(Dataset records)
* * * * * * * * *

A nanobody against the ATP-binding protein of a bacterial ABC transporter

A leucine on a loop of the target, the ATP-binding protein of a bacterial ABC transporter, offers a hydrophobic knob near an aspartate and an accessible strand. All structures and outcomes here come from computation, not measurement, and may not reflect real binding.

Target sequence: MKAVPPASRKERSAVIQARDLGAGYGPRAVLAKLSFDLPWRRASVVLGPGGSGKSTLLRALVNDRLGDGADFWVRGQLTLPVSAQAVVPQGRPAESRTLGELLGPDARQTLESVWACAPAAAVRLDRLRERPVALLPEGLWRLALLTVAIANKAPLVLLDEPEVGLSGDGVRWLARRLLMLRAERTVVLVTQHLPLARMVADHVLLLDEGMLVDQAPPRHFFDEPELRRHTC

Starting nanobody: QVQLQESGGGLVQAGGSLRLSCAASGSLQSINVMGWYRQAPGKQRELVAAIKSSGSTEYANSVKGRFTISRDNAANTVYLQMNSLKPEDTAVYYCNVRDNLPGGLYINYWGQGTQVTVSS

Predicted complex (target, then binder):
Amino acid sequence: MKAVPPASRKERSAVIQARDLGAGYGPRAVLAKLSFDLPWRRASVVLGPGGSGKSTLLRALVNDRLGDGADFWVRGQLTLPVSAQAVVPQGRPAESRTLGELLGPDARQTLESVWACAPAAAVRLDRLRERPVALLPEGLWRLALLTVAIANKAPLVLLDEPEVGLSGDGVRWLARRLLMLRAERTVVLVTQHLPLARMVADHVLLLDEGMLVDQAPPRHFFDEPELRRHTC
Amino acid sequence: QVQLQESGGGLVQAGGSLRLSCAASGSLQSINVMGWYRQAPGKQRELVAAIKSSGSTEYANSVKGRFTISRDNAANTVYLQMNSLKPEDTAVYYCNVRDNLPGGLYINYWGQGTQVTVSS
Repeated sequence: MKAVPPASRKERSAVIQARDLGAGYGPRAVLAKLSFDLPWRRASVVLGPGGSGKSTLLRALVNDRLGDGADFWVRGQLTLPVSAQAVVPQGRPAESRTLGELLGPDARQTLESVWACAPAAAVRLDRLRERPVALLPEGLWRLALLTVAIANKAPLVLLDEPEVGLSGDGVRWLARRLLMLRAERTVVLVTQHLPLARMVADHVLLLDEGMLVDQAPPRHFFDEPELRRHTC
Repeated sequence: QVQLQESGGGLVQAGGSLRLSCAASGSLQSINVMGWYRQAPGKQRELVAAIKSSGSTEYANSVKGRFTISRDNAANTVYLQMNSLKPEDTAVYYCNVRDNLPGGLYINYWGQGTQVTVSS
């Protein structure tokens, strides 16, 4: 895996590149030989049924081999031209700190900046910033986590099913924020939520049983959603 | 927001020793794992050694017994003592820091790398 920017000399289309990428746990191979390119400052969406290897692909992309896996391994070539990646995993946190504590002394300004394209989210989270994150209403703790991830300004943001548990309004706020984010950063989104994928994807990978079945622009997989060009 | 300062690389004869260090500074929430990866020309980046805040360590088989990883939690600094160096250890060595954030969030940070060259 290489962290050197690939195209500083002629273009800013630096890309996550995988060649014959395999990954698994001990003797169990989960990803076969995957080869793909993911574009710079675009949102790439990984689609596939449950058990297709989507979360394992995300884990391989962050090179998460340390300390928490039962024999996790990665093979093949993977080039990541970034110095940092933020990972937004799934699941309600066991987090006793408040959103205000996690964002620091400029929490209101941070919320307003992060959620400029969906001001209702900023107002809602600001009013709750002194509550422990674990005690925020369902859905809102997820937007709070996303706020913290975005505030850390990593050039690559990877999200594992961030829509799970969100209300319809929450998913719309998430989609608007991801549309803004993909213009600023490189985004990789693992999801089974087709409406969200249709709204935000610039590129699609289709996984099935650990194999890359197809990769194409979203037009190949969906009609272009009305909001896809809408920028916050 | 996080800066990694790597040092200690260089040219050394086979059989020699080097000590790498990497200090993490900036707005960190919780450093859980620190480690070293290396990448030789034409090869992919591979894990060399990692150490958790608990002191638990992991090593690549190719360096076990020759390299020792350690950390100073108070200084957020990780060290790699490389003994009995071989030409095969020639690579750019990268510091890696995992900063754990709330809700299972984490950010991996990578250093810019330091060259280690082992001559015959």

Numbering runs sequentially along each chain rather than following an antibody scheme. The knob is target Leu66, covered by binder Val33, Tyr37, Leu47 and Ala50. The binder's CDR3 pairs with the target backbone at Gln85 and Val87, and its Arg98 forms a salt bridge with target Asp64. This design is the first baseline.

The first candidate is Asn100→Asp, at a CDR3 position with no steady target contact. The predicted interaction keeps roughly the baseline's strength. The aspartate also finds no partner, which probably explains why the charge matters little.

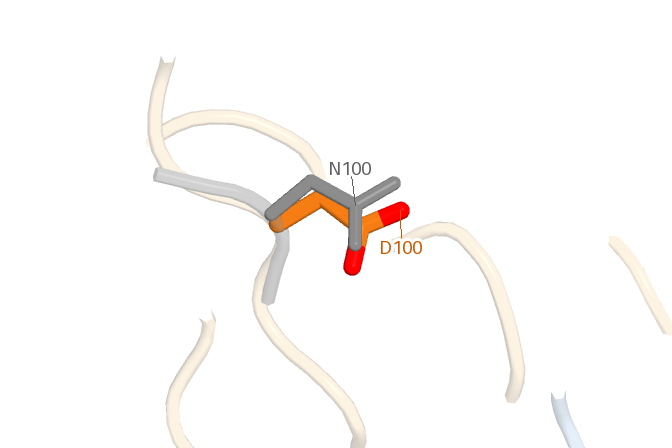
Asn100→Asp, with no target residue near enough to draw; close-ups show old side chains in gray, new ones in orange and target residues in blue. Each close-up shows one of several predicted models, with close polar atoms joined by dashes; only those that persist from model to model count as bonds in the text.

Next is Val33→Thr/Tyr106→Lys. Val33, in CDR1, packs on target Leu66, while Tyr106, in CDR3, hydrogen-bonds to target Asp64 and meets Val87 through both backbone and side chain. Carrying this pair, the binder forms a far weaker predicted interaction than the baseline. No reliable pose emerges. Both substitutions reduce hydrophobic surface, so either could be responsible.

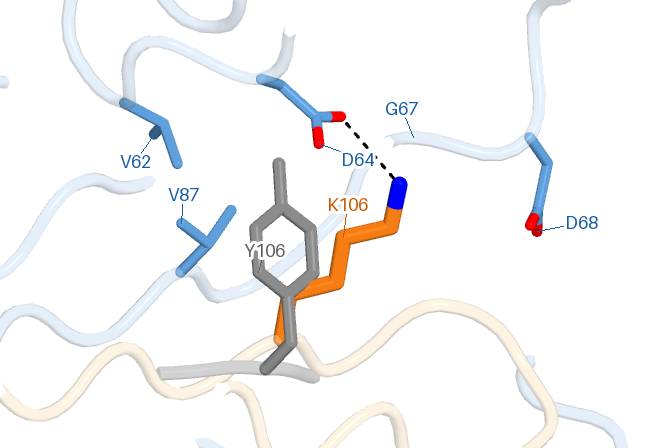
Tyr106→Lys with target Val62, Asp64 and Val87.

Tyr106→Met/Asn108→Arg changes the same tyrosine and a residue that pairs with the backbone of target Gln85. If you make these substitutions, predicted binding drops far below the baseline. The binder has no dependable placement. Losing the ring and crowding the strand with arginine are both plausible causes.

* * * * * * * * *

Going through the data, count each line where the word "Repeated" appears, and state only the total.

■ Completed task:
2